(EXERCISE OBJECTIVE) Exactly the lines below, starting with the one containing "Leu83Tyr underperformed badly" and going on through the one containing "Predicted affinity fell steeply", must be reproduced, both ends included, and no pictures with them.

(Stored data)
-----

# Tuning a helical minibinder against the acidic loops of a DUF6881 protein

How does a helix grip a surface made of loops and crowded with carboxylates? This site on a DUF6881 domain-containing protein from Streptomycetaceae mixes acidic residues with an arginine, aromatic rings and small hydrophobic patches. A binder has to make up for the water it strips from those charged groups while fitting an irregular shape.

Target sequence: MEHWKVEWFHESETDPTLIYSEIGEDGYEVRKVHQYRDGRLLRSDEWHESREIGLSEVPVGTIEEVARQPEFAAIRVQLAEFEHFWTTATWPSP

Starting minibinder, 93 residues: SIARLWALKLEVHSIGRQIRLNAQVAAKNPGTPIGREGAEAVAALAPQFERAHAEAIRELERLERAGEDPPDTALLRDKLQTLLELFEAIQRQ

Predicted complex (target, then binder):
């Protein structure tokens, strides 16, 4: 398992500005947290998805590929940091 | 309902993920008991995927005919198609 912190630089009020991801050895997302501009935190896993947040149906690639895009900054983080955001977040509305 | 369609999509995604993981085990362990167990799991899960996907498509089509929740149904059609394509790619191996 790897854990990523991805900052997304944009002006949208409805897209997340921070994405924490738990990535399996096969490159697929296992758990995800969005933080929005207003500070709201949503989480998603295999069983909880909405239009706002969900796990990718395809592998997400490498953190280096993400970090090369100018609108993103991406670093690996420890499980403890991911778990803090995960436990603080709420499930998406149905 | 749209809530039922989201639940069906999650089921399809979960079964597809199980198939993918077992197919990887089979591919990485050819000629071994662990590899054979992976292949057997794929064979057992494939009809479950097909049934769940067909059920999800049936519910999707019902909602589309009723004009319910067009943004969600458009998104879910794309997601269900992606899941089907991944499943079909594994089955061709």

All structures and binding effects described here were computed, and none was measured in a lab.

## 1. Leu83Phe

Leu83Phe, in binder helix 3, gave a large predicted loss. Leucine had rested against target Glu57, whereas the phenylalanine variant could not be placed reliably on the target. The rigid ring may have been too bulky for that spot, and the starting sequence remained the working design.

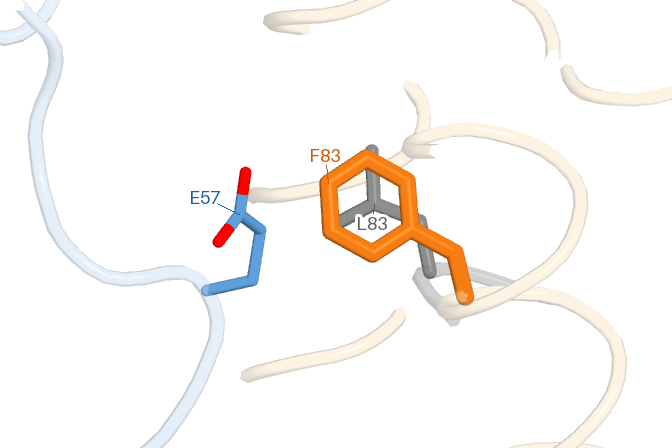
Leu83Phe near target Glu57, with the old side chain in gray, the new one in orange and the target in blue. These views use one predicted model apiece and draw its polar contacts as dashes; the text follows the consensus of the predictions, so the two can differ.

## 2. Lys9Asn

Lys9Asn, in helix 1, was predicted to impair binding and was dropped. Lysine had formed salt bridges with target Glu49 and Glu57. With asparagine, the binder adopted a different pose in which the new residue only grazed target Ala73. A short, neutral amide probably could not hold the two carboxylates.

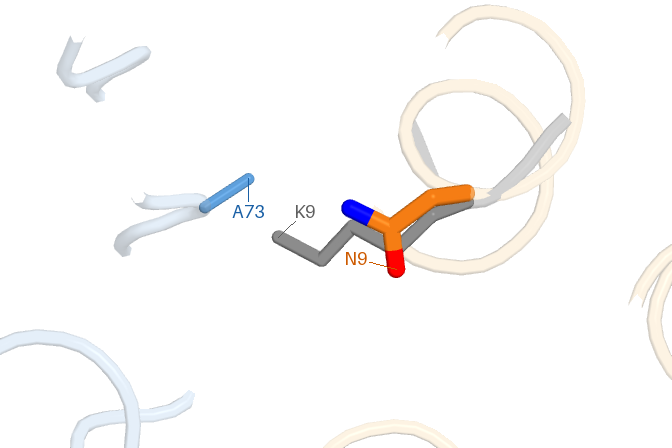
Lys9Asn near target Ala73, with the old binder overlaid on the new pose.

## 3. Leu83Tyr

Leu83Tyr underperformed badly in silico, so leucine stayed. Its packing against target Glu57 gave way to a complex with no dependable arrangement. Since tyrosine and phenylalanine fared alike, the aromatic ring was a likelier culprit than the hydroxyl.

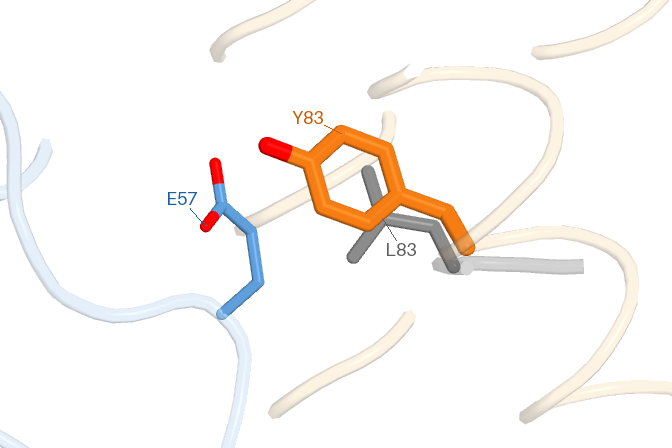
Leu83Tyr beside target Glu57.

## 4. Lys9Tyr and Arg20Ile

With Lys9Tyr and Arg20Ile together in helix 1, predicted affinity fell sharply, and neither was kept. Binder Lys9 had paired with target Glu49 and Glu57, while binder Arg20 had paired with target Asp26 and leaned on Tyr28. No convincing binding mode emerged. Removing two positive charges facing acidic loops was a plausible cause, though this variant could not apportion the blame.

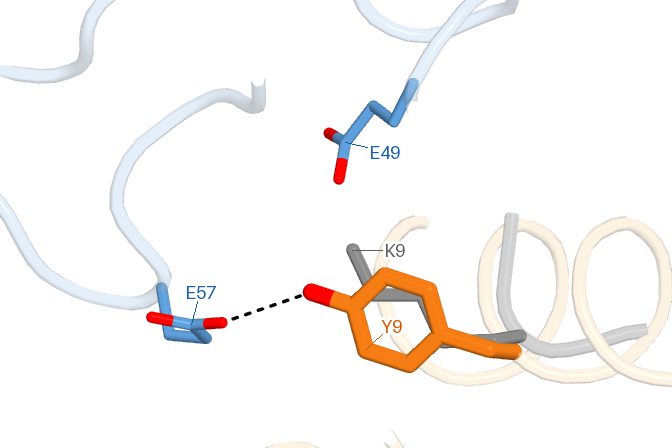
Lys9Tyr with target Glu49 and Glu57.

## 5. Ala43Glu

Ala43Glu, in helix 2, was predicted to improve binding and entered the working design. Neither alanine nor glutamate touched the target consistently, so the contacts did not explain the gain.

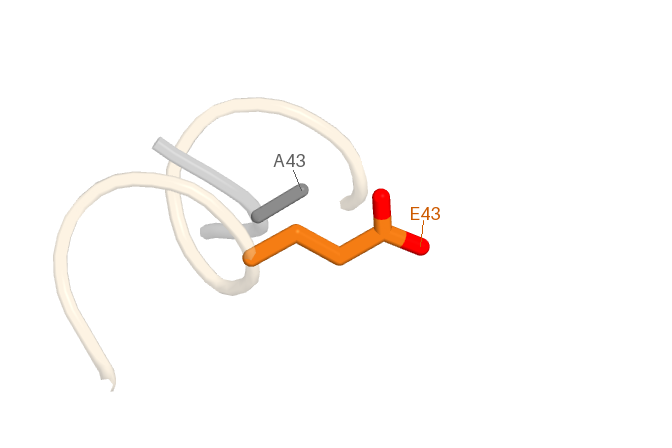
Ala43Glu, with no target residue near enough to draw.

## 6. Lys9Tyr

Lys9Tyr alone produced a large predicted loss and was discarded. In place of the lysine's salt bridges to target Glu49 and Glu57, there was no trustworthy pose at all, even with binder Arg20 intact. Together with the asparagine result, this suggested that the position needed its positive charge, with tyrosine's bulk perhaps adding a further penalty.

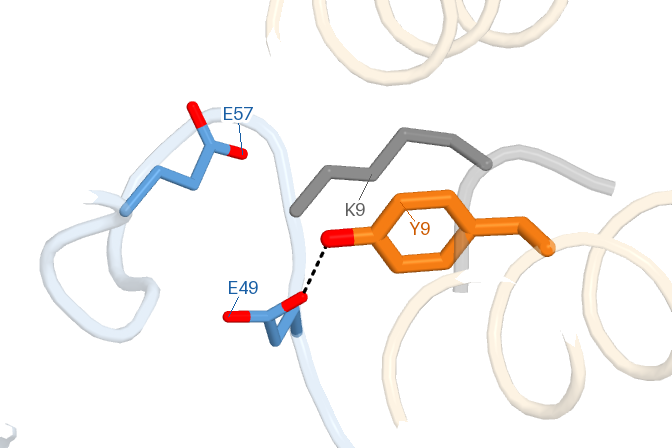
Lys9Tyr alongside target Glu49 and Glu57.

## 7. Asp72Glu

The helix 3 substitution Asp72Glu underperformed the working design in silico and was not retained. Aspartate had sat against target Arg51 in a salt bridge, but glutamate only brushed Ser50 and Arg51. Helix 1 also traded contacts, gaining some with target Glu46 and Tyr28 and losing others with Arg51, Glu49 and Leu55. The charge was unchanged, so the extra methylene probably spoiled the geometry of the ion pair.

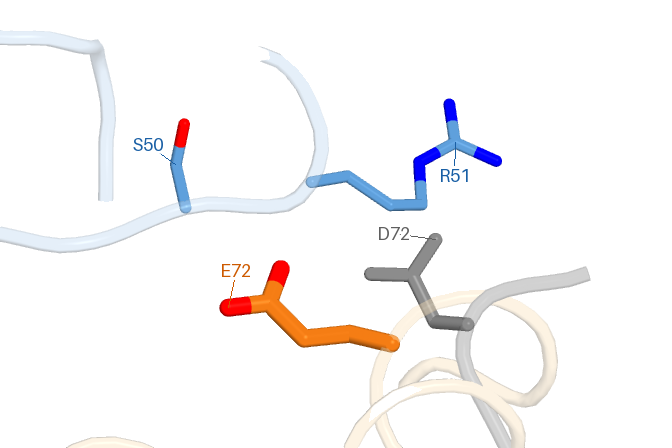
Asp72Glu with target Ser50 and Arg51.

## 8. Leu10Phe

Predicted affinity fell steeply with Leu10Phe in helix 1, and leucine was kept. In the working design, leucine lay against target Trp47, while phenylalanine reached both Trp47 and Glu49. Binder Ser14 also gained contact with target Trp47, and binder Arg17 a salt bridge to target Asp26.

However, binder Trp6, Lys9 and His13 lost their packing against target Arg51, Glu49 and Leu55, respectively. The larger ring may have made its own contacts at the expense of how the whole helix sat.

-----

(TASK OUTPUT)
Leu83Tyr underperformed badly in silico, so leucine stayed. Its packing against target Glu57 gave way to a complex with no dependable arrangement. Since tyrosine and phenylalanine fared alike, the aromatic ring was a likelier culprit than the hydroxyl.

Leu83Tyr beside target Glu57.

## 4. Lys9Tyr and Arg20Ile

With Lys9Tyr and Arg20Ile together in helix 1, predicted affinity fell sharply, and neither was kept. Binder Lys9 had paired with target Glu49 and Glu57, while binder Arg20 had paired with target Asp26 and leaned on Tyr28. No convincing binding mode emerged. Removing two positive charges facing acidic loops was a plausible cause, though this variant could not apportion the blame.

Lys9Tyr with target Glu49 and Glu57.

## 5. Ala43Glu

Ala43Glu, in helix 2, was predicted to improve binding and entered the working design. Neither alanine nor glutamate touched the target consistently, so the contacts did not explain the gain.

Ala43Glu, with no target residue near enough to draw.

## 6. Lys9Tyr

Lys9Tyr alone produced a large predicted loss and was discarded. In place of the lysine's salt bridges to target Glu49 and Glu57, there was no trustworthy pose at all, even with binder Arg20 intact. Together with the asparagine result, this suggested that the position needed its positive charge, with tyrosine's bulk perhaps adding a further penalty.

Lys9Tyr alongside target Glu49 and Glu57.

## 7. Asp72Glu

The helix 3 substitution Asp72Glu underperformed the working design in silico and was not retained. Aspartate had sat against target Arg51 in a salt bridge, but glutamate only brushed Ser50 and Arg51. Helix 1 also traded contacts, gaining some with target Glu46 and Tyr28 and losing others with Arg51, Glu49 and Leu55. The charge was unchanged, so the extra methylene probably spoiled the geometry of the ion pair.

Asp72Glu with target Ser50 and Arg51.

## 8. Leu10Phe

Predicted affinity fell steeply with Leu10Phe in helix 1, and leucine was kept. In the working design, leucine lay against target Trp47, while phenylalanine reached both Trp47 and Glu49. Binder Ser14 also gained contact with target Trp47, and binder Arg17 a salt bridge to target Asp26.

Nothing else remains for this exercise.